Terry Glavin...on their own, the "anti-war" complaints rarely withstand any serious scrutiny at all. Secondly, just for argument's sake, if we were to go so far as to grant all but the most lunatic "anti-war" arguments—and there is no dearth of those—they still don't add up to a case for withdrawal. They don't come close to justifying an abdication of our basic obligations of solidarity and citizenship as a member of the UN, as a member of NATO, as a member of ISAF, or as a signatory to the Afghanistan Compact...
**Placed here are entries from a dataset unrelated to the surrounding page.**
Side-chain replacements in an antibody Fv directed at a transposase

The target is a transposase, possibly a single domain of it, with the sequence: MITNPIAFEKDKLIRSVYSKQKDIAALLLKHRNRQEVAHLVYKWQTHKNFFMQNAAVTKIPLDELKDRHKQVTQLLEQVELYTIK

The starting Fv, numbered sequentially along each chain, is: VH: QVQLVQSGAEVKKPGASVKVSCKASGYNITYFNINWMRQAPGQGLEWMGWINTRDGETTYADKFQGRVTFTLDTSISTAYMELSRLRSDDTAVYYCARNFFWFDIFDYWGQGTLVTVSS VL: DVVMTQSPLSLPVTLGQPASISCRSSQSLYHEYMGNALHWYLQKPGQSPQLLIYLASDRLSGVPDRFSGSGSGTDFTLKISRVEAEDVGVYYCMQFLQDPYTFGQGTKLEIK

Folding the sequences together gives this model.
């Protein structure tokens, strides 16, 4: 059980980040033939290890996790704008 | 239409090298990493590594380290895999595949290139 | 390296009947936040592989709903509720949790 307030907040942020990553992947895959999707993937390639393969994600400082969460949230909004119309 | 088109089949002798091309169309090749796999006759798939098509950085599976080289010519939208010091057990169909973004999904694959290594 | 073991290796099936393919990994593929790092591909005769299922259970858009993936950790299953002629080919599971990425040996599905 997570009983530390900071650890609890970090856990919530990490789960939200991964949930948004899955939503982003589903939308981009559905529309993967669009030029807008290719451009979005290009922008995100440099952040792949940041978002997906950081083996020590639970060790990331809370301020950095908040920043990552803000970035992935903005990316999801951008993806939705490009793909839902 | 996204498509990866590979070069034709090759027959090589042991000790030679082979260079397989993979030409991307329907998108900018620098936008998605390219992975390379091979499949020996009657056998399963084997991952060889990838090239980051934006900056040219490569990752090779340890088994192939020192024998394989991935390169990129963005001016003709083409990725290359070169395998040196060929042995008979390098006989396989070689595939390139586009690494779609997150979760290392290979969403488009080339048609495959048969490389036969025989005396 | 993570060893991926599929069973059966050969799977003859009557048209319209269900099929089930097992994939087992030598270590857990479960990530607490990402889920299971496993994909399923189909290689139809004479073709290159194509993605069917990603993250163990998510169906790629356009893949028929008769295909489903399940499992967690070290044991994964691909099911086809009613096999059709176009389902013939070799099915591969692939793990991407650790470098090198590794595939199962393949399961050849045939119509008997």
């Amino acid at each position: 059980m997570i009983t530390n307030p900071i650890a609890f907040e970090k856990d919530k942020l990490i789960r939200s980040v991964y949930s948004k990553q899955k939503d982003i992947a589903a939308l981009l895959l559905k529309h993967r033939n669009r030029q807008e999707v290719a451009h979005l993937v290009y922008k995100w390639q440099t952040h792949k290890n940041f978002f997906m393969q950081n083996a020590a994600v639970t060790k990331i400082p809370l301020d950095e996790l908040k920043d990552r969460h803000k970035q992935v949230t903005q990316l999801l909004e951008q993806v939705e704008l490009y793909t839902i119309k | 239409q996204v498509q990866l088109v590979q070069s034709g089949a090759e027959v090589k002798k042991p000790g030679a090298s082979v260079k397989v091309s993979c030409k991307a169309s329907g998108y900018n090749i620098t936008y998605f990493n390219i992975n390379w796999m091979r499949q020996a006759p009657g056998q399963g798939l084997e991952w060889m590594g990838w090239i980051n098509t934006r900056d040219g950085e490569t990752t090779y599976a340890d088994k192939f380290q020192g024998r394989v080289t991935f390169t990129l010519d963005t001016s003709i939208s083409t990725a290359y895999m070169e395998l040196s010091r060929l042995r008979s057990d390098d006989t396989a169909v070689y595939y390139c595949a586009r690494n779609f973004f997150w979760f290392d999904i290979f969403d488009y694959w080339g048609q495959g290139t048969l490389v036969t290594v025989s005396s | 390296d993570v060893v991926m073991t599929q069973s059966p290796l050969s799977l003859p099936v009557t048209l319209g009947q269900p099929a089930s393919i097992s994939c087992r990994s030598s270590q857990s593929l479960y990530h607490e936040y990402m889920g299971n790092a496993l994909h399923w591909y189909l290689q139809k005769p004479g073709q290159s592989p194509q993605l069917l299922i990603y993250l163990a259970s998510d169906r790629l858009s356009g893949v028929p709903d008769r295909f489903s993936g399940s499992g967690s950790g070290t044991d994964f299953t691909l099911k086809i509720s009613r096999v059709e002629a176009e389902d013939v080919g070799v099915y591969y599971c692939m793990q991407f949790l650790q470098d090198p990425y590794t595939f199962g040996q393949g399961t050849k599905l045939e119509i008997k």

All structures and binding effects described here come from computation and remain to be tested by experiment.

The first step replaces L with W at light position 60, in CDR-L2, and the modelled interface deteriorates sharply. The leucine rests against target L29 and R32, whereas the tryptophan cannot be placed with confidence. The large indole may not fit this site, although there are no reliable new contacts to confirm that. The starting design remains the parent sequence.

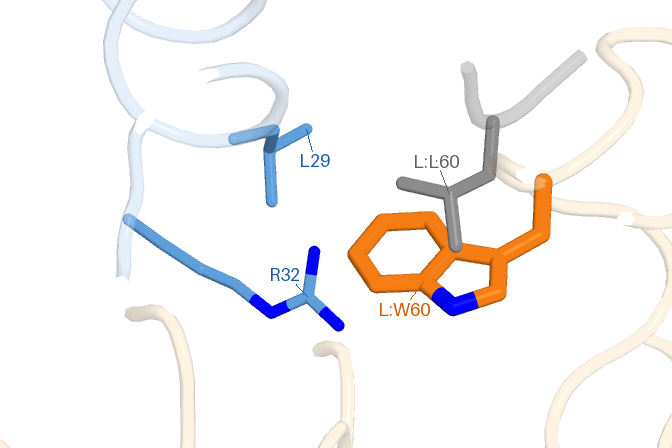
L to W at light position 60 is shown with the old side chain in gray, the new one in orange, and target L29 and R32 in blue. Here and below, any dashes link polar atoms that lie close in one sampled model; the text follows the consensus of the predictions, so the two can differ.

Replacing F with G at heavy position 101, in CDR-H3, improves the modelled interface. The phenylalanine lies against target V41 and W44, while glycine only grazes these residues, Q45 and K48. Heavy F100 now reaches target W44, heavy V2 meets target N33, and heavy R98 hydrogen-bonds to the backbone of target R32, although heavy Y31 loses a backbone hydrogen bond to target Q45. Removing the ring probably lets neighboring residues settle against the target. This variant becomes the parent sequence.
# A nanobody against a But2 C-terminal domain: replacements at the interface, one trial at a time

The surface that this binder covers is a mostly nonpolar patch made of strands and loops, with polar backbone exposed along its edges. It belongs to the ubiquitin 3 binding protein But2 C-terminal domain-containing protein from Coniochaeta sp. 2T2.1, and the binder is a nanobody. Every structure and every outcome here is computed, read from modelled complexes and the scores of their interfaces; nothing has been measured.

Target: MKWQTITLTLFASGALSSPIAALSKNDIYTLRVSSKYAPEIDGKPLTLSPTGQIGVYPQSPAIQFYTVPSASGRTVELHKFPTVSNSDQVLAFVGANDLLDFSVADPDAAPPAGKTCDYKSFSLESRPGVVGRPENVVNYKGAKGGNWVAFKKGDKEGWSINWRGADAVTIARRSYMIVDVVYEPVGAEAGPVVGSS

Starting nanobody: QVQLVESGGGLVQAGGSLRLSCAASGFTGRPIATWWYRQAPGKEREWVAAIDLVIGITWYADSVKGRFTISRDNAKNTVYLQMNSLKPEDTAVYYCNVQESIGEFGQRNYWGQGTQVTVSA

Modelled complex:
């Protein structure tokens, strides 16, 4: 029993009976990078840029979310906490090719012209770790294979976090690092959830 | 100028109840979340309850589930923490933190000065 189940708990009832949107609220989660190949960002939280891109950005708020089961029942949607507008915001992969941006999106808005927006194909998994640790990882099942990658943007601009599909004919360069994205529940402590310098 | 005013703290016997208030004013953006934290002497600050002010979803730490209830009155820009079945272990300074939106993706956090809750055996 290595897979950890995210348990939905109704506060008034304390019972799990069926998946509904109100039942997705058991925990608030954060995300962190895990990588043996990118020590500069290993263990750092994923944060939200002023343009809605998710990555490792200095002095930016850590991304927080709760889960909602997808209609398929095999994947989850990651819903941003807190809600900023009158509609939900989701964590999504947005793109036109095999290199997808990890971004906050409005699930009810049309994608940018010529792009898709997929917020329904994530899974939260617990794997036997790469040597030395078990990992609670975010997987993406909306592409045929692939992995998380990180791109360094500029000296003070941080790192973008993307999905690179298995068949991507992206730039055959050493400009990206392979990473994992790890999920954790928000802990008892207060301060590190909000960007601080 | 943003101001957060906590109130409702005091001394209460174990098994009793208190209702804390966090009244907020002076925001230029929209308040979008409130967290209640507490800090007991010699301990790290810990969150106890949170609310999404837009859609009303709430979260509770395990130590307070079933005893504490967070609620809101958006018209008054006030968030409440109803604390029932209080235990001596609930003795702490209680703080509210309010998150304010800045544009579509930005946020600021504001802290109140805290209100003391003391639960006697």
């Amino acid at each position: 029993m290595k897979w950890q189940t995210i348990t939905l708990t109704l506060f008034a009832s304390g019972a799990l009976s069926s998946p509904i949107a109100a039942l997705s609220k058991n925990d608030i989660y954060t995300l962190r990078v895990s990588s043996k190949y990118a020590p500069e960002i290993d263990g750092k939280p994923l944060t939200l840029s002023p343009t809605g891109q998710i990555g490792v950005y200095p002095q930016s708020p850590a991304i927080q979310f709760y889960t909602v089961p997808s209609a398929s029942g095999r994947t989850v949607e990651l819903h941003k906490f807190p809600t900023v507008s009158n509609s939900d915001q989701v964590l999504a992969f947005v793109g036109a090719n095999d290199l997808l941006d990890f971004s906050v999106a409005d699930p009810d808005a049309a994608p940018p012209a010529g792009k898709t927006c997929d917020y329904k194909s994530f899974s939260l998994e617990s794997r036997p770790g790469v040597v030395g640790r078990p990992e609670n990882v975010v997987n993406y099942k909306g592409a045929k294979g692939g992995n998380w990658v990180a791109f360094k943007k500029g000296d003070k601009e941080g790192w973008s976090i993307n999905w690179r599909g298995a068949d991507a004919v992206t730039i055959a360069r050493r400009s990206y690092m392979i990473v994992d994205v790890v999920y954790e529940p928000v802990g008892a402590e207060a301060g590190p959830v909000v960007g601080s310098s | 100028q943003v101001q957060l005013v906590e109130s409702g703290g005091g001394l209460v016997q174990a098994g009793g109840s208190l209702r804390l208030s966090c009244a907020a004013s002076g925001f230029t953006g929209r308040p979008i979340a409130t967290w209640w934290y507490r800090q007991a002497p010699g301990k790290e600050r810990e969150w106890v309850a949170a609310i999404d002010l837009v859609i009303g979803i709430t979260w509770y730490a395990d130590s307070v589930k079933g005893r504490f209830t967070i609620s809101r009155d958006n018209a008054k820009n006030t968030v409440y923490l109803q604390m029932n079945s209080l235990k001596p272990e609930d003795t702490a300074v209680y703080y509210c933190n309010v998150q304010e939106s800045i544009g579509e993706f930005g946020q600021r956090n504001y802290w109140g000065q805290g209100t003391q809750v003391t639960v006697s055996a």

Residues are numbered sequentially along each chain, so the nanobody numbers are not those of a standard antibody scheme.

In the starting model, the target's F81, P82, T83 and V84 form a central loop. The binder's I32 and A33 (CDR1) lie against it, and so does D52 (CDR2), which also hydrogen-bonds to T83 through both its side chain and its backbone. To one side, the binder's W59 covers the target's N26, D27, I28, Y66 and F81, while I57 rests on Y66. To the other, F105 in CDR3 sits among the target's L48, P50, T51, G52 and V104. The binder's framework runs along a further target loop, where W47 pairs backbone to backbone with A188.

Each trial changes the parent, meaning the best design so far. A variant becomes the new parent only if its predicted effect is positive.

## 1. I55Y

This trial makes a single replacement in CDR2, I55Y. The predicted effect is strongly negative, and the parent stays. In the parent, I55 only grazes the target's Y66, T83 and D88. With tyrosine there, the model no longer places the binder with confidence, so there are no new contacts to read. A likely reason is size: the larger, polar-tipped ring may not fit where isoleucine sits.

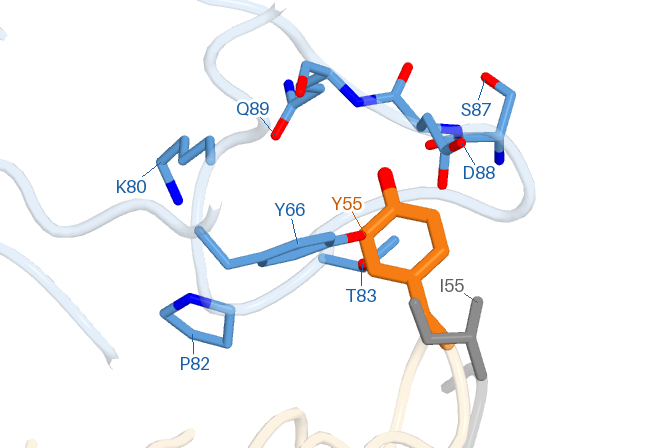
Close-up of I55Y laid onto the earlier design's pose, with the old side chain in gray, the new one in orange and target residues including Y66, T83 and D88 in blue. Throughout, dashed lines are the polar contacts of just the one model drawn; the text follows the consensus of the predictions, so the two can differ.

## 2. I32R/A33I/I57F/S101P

Our soldiers are helping to hold a critical front in the global struggle against tyranny, slavery, mysogyny, illiteracy, and obscurantism. No self-respecting and well-informed person of the left can refuse to take sides in this kind of a struggle. And it should be expected that there will be armed elements of reaction, arrayed against the people in times like these—and in this case there are such armed reactionary groups, such as the Taliban, Al Qaeda, and Hezb-e Islami. One has to be prepared to take up arms against such elements—that's what soldiers are for. We must stay and fight on.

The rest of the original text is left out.